Task objective: In the data below, find each line carrying the string "only" and copy it out.

Input:
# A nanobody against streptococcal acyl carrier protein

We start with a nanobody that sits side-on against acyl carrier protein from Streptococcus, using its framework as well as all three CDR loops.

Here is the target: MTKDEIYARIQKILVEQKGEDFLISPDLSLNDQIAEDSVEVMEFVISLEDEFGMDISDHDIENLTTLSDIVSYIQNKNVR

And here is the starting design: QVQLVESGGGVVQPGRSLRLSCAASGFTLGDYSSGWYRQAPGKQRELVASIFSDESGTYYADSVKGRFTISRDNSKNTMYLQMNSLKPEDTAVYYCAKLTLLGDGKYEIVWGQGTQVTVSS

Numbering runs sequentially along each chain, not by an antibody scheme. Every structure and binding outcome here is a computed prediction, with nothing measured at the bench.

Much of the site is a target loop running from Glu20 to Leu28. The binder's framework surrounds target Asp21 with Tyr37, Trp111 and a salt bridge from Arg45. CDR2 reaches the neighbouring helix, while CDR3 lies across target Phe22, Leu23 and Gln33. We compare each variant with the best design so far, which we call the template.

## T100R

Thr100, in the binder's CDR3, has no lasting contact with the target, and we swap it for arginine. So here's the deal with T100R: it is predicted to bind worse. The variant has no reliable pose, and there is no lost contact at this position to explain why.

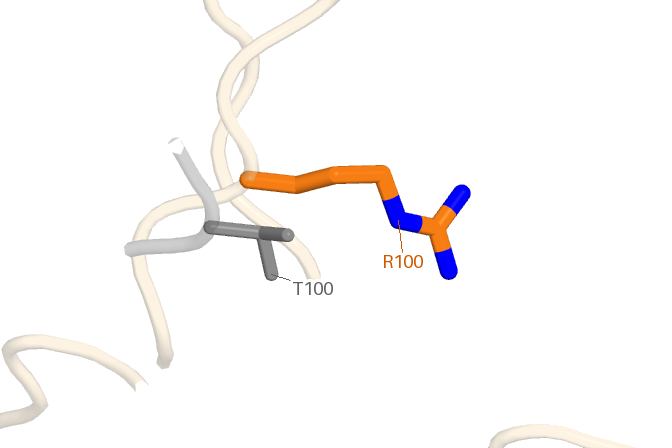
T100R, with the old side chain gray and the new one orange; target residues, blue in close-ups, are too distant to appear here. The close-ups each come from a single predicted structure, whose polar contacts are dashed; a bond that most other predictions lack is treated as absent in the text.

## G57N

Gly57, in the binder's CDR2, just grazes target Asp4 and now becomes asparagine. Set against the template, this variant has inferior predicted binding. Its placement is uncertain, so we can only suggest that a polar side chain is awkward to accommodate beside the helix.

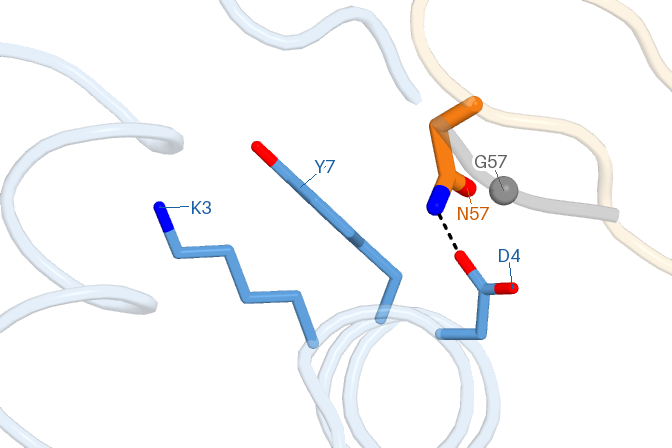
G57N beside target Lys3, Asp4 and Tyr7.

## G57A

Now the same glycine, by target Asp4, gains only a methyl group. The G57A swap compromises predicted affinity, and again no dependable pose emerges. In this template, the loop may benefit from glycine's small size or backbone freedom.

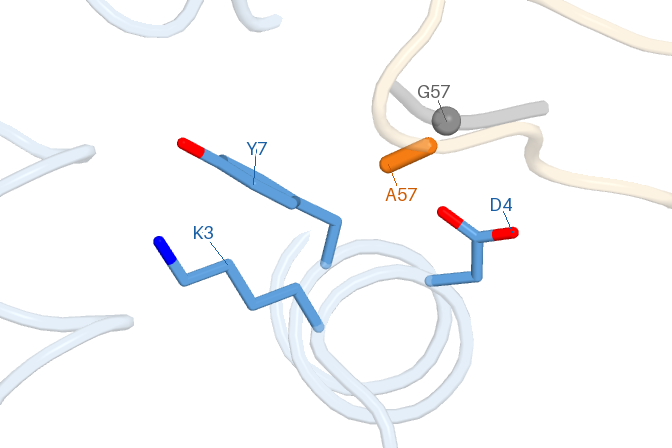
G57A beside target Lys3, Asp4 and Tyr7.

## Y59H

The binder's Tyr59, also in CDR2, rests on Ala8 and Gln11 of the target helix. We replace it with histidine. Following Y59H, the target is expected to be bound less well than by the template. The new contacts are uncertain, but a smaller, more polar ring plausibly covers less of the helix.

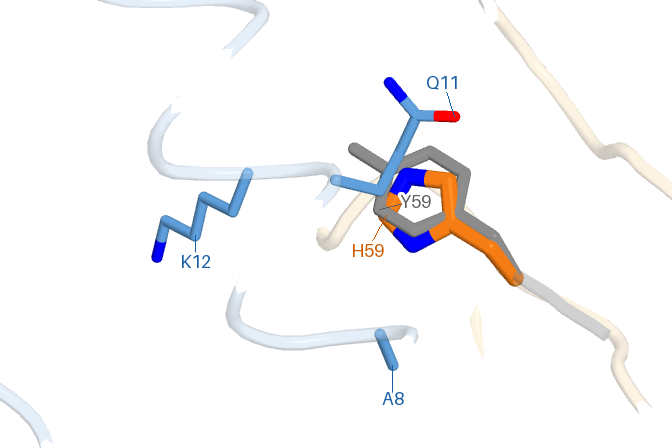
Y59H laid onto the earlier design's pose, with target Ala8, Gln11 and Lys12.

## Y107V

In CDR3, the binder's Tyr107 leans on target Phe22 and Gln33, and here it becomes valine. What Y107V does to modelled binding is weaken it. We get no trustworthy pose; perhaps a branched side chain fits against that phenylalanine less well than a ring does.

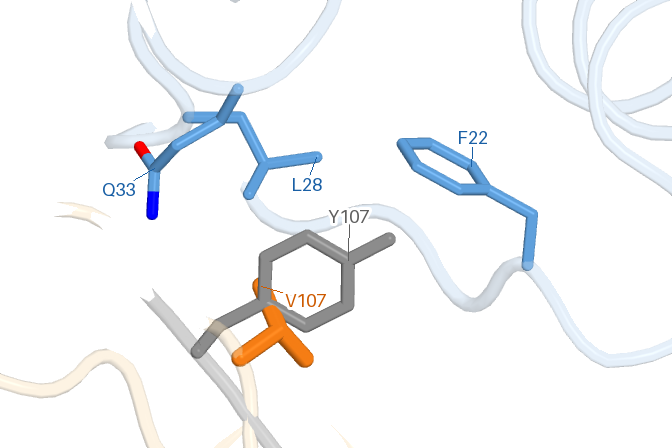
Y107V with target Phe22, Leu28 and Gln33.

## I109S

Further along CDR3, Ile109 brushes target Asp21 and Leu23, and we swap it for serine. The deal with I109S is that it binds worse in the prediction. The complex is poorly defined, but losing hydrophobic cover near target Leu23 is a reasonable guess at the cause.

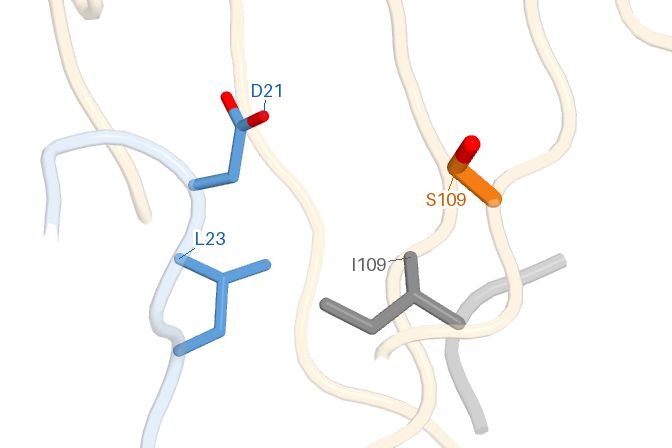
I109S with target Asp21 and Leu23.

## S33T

Reply:
Gly57, in the binder's CDR2, just grazes target Asp4 and now becomes asparagine. Set against the template, this variant has inferior predicted binding. Its placement is uncertain, so we can only suggest that a polar side chain is awkward to accommodate beside the helix.
Now the same glycine, by target Asp4, gains only a methyl group. The G57A swap compromises predicted affinity, and again no dependable pose emerges. In this template, the loop may benefit from glycine's small size or backbone freedom.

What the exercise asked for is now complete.